START Data supplied

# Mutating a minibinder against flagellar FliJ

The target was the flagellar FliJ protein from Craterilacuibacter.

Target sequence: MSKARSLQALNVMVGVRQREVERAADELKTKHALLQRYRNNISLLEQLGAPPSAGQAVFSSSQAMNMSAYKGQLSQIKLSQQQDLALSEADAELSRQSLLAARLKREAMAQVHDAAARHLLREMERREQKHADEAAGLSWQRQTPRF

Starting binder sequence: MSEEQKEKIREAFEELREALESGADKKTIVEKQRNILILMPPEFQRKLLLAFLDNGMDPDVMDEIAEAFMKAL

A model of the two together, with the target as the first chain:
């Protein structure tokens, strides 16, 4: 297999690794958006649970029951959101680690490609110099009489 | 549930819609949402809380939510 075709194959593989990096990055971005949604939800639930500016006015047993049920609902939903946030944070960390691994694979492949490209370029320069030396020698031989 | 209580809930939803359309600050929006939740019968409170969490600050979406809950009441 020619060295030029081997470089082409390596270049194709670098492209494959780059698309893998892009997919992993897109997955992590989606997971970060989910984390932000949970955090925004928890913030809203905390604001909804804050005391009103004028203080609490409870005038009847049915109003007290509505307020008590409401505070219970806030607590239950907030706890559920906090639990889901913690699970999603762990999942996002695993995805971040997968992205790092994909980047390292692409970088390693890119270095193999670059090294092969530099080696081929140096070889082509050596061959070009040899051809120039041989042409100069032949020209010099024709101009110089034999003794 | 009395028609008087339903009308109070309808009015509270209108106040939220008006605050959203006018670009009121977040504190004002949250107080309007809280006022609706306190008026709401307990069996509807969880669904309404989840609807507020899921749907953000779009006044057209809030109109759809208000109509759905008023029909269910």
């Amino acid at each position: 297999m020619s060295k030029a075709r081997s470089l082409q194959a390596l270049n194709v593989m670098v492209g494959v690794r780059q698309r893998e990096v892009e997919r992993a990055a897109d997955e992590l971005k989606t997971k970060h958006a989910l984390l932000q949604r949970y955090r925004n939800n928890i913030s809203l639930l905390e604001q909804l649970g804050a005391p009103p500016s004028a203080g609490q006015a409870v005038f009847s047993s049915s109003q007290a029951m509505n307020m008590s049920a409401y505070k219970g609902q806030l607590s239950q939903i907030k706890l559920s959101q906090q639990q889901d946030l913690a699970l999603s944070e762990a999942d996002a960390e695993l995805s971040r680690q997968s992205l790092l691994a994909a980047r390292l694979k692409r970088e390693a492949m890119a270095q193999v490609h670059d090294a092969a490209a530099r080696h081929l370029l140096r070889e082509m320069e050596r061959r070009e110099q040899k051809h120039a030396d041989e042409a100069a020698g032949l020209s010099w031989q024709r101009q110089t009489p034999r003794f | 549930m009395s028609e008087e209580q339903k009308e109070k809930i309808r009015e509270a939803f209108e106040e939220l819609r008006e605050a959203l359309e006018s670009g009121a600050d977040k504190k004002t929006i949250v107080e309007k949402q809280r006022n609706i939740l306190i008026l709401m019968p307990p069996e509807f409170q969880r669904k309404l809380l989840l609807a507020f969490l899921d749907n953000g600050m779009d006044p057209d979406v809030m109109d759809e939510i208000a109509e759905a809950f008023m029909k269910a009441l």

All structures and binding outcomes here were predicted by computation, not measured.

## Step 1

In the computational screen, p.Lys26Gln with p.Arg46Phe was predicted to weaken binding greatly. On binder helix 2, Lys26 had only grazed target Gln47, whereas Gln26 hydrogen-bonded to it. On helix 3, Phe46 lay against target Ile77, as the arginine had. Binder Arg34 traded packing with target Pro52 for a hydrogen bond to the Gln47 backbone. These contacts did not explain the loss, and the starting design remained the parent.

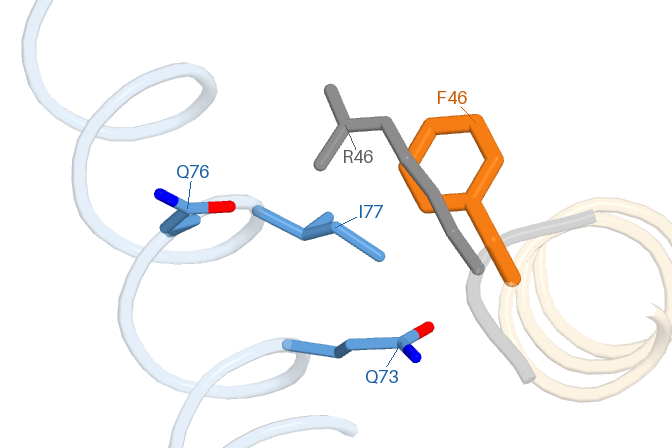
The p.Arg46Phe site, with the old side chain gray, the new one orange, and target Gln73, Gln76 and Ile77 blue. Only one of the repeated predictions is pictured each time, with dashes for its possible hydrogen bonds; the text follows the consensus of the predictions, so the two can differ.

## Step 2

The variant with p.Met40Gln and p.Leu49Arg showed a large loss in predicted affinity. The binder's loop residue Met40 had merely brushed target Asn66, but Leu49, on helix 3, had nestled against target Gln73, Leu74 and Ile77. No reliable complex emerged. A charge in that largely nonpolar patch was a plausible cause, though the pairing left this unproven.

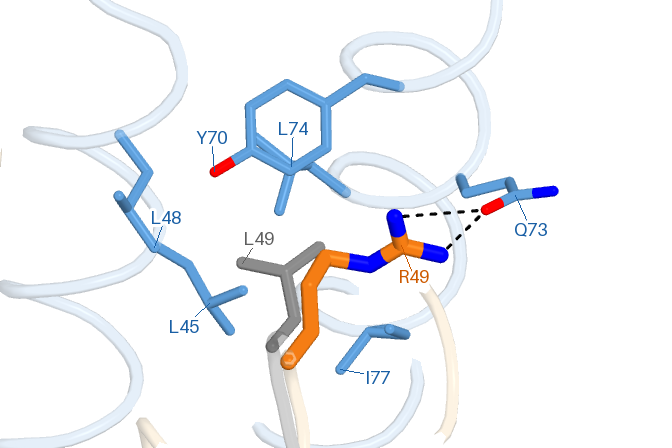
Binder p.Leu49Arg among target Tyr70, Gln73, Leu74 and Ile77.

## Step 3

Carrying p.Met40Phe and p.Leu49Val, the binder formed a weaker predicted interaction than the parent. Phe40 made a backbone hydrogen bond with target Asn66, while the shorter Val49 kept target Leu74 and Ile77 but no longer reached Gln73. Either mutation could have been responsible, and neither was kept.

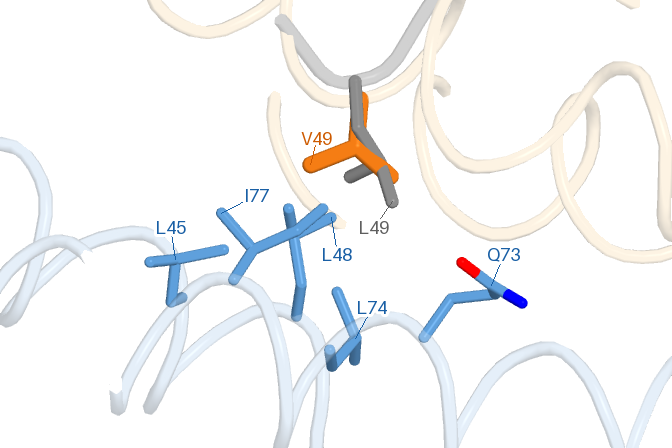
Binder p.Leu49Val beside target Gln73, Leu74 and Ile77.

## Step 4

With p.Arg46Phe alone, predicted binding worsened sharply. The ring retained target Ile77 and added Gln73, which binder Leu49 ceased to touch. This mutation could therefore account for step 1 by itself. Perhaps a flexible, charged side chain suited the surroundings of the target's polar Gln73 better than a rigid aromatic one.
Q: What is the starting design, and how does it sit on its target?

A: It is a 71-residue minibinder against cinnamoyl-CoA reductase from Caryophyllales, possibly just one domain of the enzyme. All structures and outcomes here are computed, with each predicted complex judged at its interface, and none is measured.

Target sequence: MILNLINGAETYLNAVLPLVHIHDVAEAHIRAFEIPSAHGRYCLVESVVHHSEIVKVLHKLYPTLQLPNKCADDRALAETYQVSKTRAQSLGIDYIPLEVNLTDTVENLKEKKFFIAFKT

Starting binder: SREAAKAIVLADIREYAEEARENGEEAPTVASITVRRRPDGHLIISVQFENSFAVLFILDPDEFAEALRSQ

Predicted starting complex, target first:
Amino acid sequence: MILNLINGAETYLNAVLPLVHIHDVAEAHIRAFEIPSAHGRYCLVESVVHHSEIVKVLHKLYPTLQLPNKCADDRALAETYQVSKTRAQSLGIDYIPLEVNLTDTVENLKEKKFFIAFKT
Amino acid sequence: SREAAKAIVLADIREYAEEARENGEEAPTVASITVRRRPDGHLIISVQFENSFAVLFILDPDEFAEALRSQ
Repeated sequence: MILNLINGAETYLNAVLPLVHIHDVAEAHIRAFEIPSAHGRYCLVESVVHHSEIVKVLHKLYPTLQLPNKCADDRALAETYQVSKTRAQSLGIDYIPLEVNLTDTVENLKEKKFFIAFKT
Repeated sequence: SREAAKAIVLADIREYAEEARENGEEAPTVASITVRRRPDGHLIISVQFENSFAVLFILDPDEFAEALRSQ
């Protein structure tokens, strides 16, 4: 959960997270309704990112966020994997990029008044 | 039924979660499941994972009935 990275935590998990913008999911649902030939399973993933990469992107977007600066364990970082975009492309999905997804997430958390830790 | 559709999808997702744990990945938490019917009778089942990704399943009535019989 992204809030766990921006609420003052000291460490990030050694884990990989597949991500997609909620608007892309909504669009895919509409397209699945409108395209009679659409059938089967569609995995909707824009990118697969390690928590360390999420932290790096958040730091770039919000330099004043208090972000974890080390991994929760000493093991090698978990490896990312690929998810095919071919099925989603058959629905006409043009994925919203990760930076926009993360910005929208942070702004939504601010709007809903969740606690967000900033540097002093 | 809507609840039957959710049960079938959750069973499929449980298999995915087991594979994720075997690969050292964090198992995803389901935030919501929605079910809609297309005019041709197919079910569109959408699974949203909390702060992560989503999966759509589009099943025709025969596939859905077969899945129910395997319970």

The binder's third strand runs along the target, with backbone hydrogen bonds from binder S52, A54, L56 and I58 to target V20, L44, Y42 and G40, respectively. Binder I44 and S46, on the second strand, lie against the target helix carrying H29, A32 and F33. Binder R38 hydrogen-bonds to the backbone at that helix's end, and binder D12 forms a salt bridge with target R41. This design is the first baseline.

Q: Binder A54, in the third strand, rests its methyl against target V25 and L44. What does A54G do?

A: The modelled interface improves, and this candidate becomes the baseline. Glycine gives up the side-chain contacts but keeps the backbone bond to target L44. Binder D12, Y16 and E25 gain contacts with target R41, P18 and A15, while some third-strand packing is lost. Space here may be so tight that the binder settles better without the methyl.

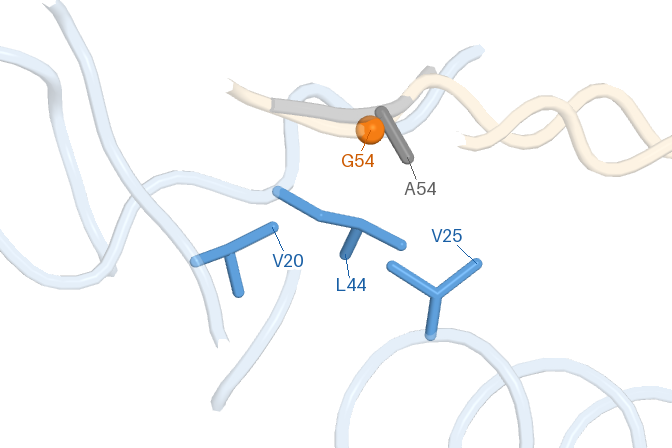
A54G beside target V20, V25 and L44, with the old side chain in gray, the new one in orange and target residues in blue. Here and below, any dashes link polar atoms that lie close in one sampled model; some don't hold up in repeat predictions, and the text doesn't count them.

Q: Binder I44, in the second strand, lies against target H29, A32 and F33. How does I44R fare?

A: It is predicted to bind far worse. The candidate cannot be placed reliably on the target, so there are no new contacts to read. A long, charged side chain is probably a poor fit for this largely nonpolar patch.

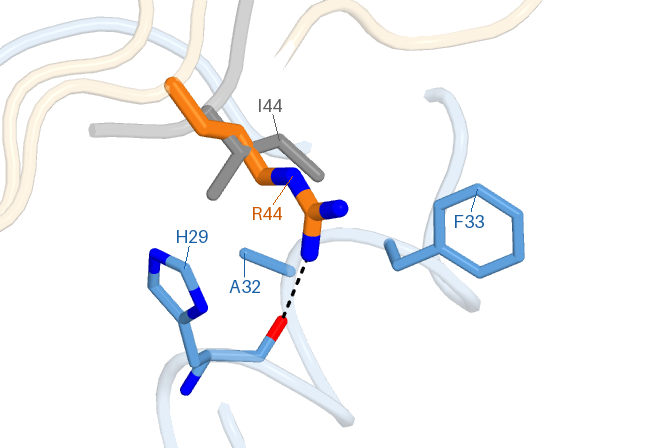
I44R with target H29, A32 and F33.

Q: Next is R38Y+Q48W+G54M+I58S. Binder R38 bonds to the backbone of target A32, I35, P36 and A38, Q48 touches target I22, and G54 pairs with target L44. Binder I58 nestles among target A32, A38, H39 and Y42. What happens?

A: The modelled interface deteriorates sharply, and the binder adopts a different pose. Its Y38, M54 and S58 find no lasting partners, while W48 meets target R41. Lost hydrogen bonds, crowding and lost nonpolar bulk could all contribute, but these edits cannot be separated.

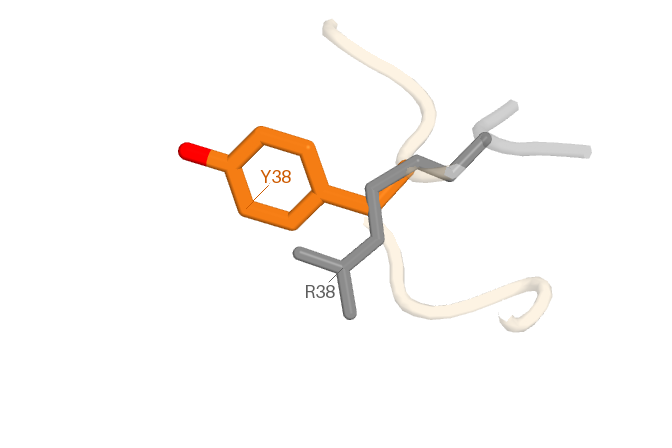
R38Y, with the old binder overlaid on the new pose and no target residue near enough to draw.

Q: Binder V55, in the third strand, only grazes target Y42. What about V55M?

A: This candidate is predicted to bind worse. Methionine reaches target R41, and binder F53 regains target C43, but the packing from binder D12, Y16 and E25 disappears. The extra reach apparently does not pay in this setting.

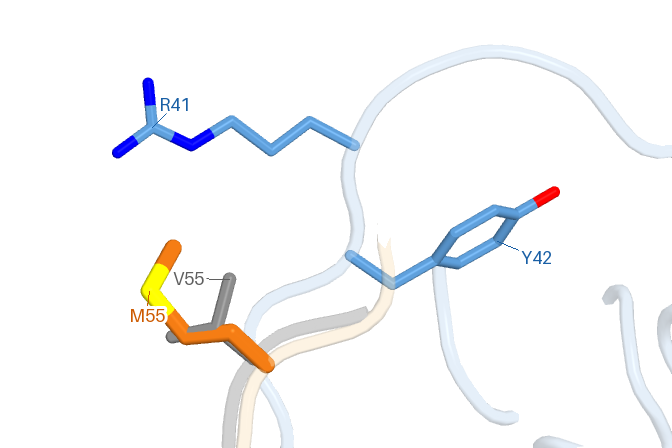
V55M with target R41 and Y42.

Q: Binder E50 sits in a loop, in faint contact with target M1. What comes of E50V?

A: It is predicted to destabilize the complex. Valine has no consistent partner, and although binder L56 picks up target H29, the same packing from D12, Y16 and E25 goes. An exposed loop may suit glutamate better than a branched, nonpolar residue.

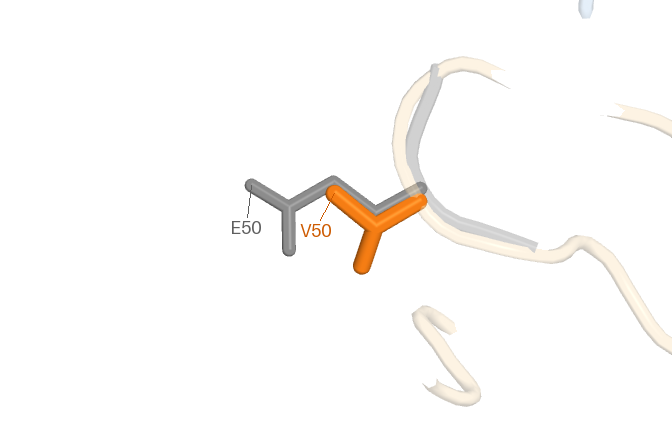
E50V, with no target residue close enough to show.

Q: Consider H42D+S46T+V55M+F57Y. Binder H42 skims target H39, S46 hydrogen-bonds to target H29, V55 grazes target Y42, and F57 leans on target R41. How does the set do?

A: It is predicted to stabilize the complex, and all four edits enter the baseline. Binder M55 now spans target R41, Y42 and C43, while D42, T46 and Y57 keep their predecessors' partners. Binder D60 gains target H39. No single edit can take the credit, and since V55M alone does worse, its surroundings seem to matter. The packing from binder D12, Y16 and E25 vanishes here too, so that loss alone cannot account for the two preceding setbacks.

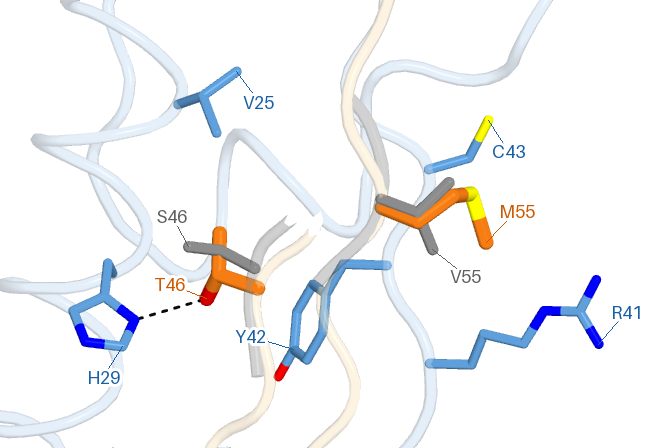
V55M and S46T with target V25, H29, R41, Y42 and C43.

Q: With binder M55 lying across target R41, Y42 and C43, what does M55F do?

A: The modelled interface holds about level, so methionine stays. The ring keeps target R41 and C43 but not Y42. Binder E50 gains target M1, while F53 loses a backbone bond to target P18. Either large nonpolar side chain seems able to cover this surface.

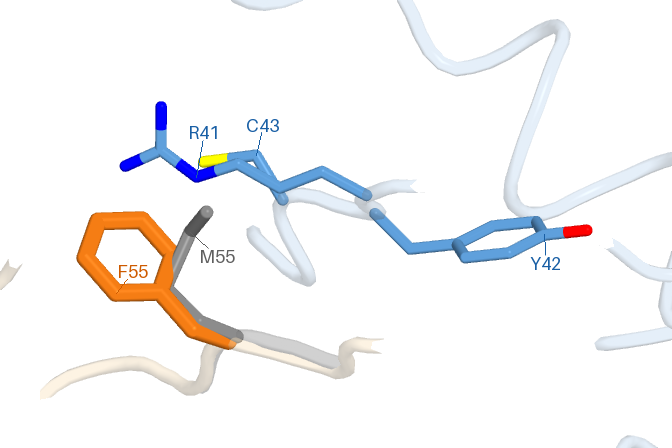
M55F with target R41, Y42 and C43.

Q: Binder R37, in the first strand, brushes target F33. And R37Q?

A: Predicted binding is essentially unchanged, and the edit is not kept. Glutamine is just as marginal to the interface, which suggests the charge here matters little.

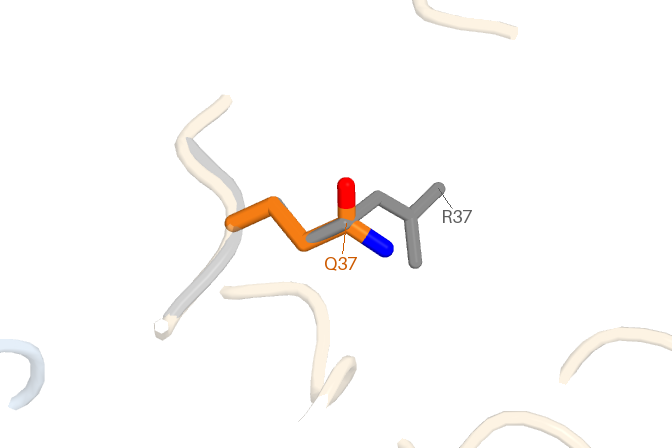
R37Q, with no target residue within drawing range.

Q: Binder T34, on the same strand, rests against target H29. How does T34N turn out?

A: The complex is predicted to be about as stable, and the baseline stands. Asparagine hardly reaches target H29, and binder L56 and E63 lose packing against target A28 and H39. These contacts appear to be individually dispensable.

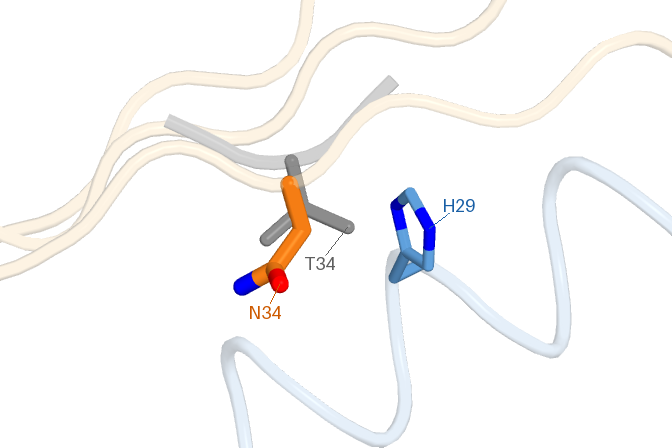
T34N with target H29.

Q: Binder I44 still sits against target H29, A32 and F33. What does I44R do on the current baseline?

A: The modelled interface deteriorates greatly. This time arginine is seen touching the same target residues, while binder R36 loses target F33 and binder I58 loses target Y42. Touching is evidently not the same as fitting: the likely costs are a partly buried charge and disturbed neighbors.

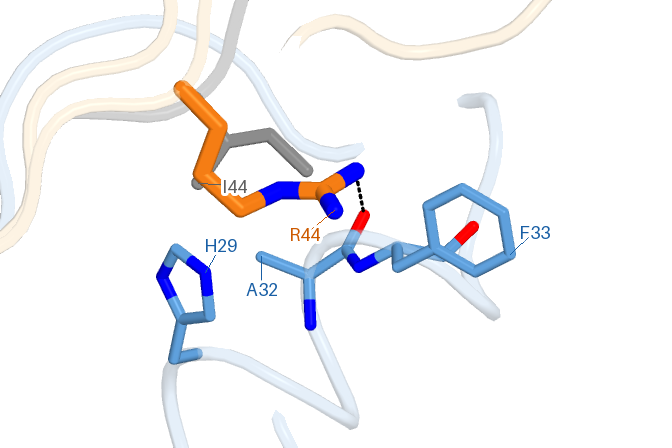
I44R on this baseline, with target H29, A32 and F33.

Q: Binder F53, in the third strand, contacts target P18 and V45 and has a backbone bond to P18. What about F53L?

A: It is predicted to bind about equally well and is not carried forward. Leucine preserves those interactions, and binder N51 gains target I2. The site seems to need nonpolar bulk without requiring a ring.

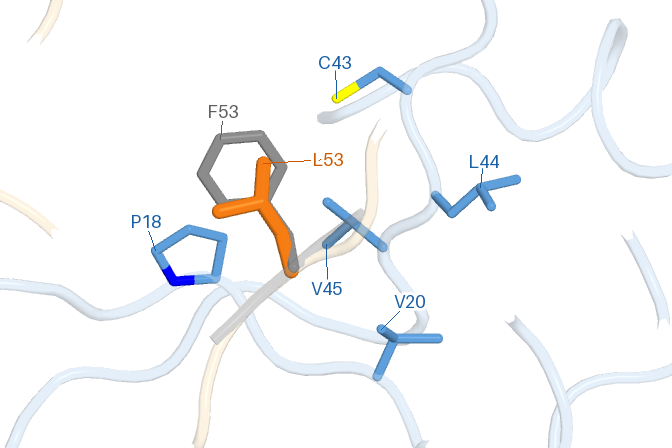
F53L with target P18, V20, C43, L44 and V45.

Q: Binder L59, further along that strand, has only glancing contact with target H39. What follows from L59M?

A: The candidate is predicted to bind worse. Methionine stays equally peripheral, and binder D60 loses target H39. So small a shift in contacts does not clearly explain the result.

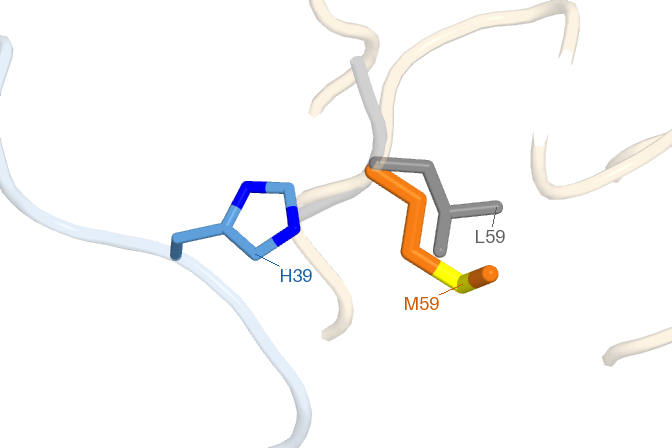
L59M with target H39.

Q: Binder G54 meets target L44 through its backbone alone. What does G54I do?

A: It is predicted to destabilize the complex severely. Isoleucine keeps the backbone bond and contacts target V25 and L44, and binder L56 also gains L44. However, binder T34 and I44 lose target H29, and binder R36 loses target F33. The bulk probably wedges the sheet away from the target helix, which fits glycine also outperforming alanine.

END Data supplied

▶ To do:
When the word "sits" occurs in a line above, list that line.

▶ Result for this task:
Q: Binder E50 sits in a loop, in faint contact with target M1. What comes of E50V?
Q: Binder I44 still sits against target H29, A32 and F33. What does I44R do on the current baseline?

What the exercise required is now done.